There was no age or gender subgroup analysis in the literature; even one study stated that age was a poor prognostic factor (40). Nevertheless, in the current study, the patients under 50 years showed significant changes in SpO2 and lymphocyte count on the fourth and seventh days after CP transfusion. Additionally, there were significant differences between males and females in the aforementioned factors on the fourth and seventh days after CP treatment. This result shows that in future studies, age and gender should be considered effective factors in the treatment and control of the severity of infection in younger individuals or specific gender.
There were the following limitations in this study:
(1) One week after the CP injection, the patients could not be followed up because most of them died during the treatment;
(2) It was very difficult to find patients based on the inclusion and exclusion criteria;
(3) There were not enough individuals who had recovered from COVID-19 who met the conditions for plasma donation based on this study’s inclusion and exclusion criteria;
(4) It was difficult to find patients with a similar treatment regimen.

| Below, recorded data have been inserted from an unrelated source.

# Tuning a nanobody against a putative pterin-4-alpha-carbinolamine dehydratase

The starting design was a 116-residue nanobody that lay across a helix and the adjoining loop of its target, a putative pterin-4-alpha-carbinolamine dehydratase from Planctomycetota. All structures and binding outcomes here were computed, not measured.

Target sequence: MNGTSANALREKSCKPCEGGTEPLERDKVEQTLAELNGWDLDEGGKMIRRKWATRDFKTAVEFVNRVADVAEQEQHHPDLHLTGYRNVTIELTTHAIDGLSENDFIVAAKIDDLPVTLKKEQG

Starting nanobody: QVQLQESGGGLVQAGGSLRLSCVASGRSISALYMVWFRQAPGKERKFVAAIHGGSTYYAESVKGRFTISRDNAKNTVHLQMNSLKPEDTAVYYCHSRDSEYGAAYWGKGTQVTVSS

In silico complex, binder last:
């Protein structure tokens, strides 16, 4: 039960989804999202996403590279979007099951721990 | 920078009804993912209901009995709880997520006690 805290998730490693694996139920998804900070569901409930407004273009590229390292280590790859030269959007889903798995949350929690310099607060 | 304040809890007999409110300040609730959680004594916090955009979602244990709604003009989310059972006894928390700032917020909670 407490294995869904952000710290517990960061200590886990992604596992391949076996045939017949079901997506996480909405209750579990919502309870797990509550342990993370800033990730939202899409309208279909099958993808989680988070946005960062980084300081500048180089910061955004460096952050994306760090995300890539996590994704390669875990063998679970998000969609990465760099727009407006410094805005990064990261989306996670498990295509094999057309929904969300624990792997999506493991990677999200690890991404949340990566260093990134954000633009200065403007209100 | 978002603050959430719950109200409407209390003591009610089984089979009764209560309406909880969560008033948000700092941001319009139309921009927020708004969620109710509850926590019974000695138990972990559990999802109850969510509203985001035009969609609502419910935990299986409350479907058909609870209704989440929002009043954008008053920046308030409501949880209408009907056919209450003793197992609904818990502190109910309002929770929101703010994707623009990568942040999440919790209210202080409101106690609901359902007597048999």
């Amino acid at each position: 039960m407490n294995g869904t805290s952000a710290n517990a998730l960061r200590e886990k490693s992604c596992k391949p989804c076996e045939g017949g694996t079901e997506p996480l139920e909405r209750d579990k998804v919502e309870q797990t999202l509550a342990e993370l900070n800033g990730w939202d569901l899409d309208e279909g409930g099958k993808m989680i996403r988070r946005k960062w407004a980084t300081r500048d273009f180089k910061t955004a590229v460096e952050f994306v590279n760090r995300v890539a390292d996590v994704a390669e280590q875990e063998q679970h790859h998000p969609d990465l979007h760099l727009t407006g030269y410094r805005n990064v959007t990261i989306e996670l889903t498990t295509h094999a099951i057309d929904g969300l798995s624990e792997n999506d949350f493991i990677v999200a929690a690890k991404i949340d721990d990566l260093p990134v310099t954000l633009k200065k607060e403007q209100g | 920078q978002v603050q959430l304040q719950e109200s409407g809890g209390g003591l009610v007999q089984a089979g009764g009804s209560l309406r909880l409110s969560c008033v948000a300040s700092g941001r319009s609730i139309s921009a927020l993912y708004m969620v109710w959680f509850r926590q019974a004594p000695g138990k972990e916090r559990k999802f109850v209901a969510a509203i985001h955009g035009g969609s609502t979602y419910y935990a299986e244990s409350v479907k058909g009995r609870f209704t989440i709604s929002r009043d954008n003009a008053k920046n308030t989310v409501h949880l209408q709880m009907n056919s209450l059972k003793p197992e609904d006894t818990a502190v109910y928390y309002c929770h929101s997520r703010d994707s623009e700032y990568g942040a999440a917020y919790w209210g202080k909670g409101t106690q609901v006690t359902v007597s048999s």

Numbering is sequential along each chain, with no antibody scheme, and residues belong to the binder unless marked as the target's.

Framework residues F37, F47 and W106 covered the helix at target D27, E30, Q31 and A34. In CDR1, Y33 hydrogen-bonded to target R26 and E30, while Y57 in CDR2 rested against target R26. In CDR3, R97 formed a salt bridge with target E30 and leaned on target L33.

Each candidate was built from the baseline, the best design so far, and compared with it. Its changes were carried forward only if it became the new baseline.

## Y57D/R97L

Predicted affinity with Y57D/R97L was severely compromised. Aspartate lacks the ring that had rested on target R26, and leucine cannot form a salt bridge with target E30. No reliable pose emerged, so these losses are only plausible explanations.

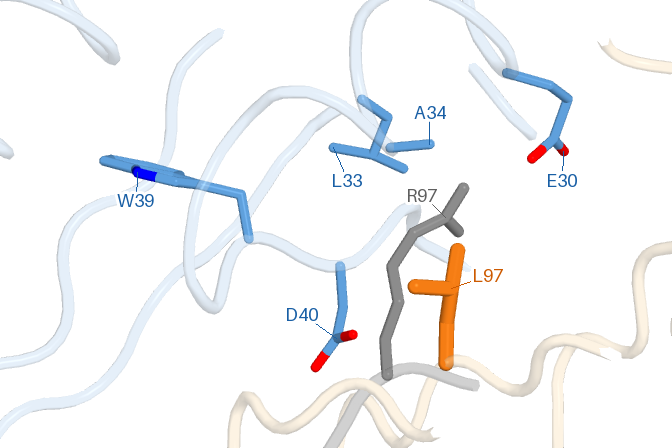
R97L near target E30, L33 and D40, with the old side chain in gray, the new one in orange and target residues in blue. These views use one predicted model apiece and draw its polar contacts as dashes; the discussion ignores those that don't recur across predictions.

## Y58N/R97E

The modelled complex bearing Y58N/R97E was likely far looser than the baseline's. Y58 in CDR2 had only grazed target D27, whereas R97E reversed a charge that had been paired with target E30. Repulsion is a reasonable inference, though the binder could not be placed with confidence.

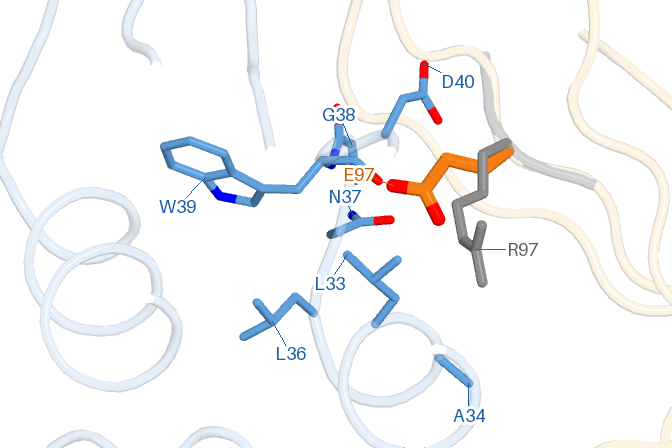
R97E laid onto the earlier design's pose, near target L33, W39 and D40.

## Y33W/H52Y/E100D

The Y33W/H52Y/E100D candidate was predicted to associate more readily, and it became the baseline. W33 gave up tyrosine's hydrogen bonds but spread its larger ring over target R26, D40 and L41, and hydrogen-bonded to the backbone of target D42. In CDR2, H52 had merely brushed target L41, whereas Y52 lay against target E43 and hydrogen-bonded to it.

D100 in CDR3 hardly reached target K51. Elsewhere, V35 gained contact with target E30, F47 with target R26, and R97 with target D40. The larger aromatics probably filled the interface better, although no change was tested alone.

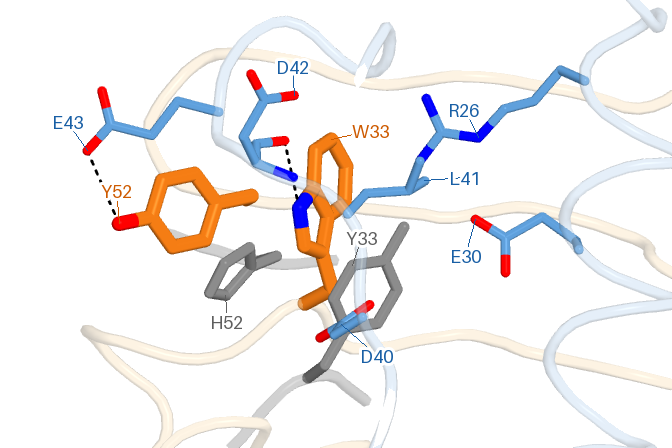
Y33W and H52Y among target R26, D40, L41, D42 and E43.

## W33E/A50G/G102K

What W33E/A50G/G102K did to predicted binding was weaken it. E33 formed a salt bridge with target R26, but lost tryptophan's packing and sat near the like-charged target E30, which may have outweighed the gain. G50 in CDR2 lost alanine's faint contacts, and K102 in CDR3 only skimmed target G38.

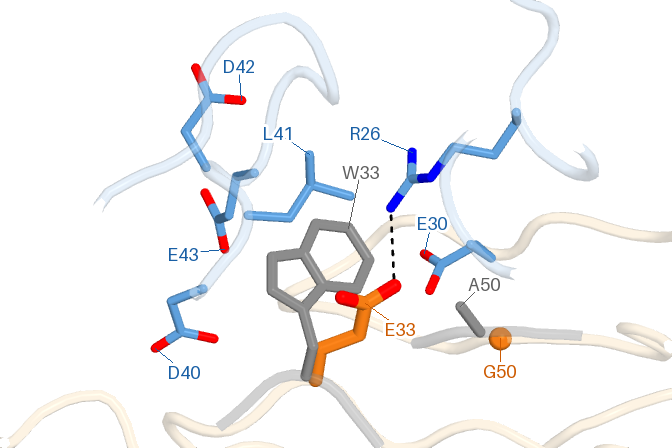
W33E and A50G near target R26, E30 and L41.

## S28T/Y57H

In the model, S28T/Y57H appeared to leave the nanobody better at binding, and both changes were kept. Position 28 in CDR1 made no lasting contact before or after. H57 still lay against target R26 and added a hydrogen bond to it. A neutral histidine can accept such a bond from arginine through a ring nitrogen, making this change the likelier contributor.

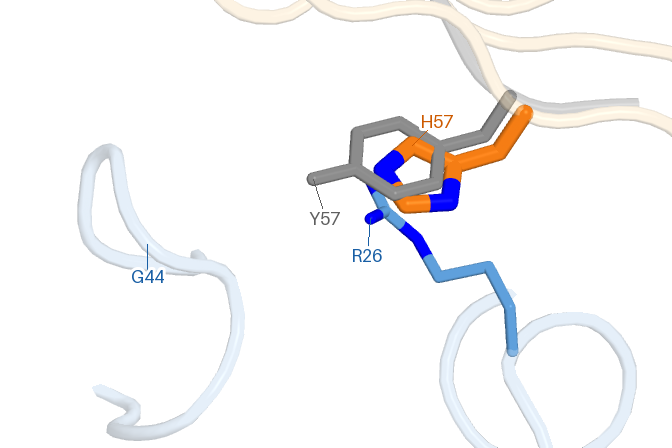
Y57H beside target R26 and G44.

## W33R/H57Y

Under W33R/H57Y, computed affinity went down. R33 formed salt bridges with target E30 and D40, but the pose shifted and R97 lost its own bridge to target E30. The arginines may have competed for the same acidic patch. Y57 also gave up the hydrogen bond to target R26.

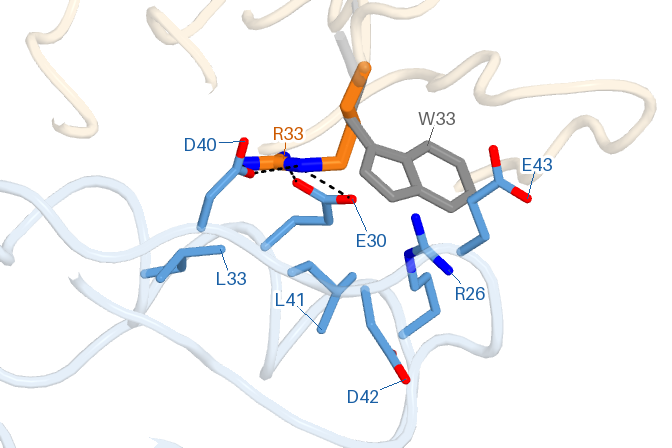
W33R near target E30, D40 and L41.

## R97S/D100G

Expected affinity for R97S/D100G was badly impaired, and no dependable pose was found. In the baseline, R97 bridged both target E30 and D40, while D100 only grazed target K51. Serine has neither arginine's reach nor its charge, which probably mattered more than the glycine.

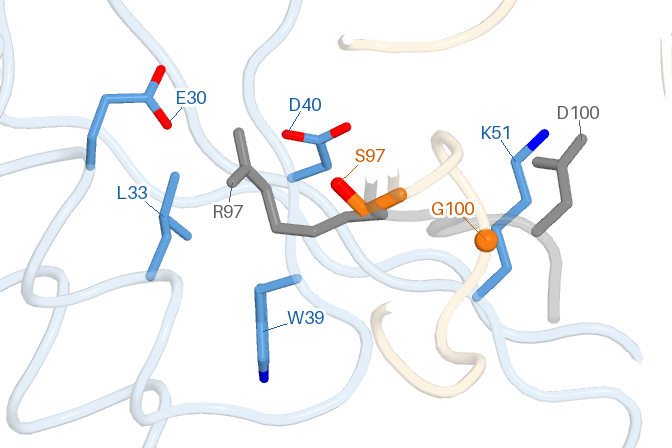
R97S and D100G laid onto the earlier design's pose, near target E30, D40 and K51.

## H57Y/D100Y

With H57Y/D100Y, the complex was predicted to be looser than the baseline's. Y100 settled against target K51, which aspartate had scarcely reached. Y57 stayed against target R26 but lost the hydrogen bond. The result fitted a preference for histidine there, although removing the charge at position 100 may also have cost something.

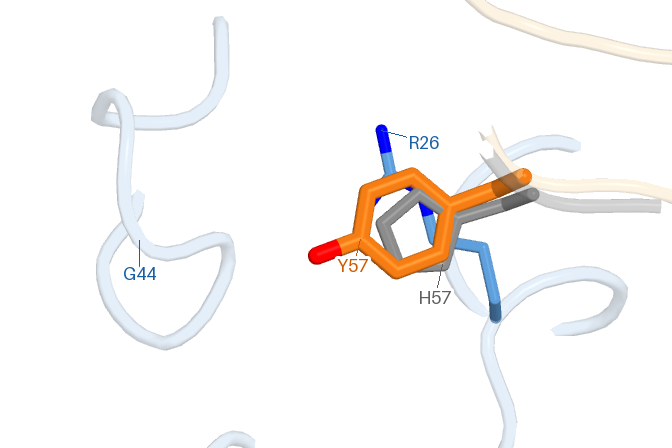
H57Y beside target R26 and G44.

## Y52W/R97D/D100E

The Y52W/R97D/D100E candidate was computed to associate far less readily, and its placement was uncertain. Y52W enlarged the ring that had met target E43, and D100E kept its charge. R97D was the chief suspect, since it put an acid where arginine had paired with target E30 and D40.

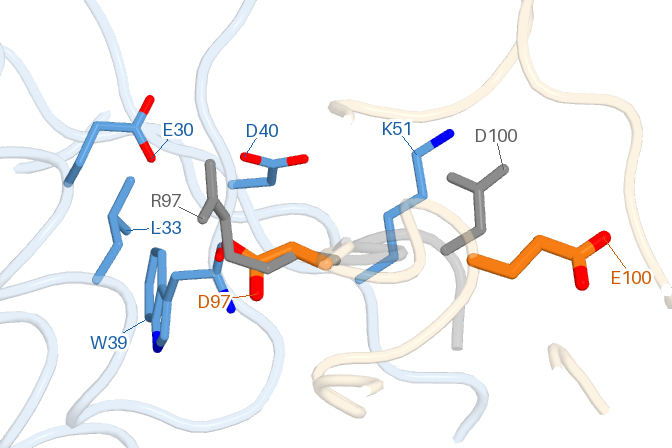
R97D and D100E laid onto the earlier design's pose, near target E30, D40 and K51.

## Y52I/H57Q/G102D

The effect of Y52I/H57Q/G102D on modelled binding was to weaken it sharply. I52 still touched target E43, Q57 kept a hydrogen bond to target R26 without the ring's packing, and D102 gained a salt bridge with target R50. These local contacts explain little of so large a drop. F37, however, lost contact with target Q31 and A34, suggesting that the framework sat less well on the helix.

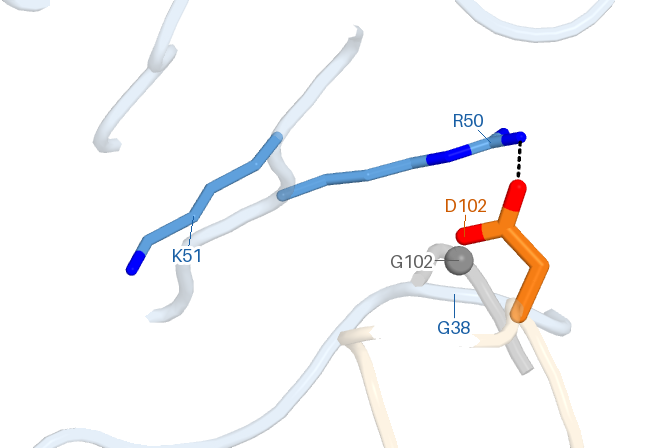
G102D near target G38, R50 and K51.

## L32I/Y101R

In conclusion, this study showed the potential impact of CP therapy on the important clinical parameters of COVID-19, including lymphocyte count, D-dimer, and ESR. However, further comprehensive studies are required to explore the effects of CP on other clinical factors. Overall, plasma therapy can reduce mortality and more severe symptoms. Therefore, in the absence of drugs that can suppress the infection, it can be a good way to control viral infections, such as COVID-19.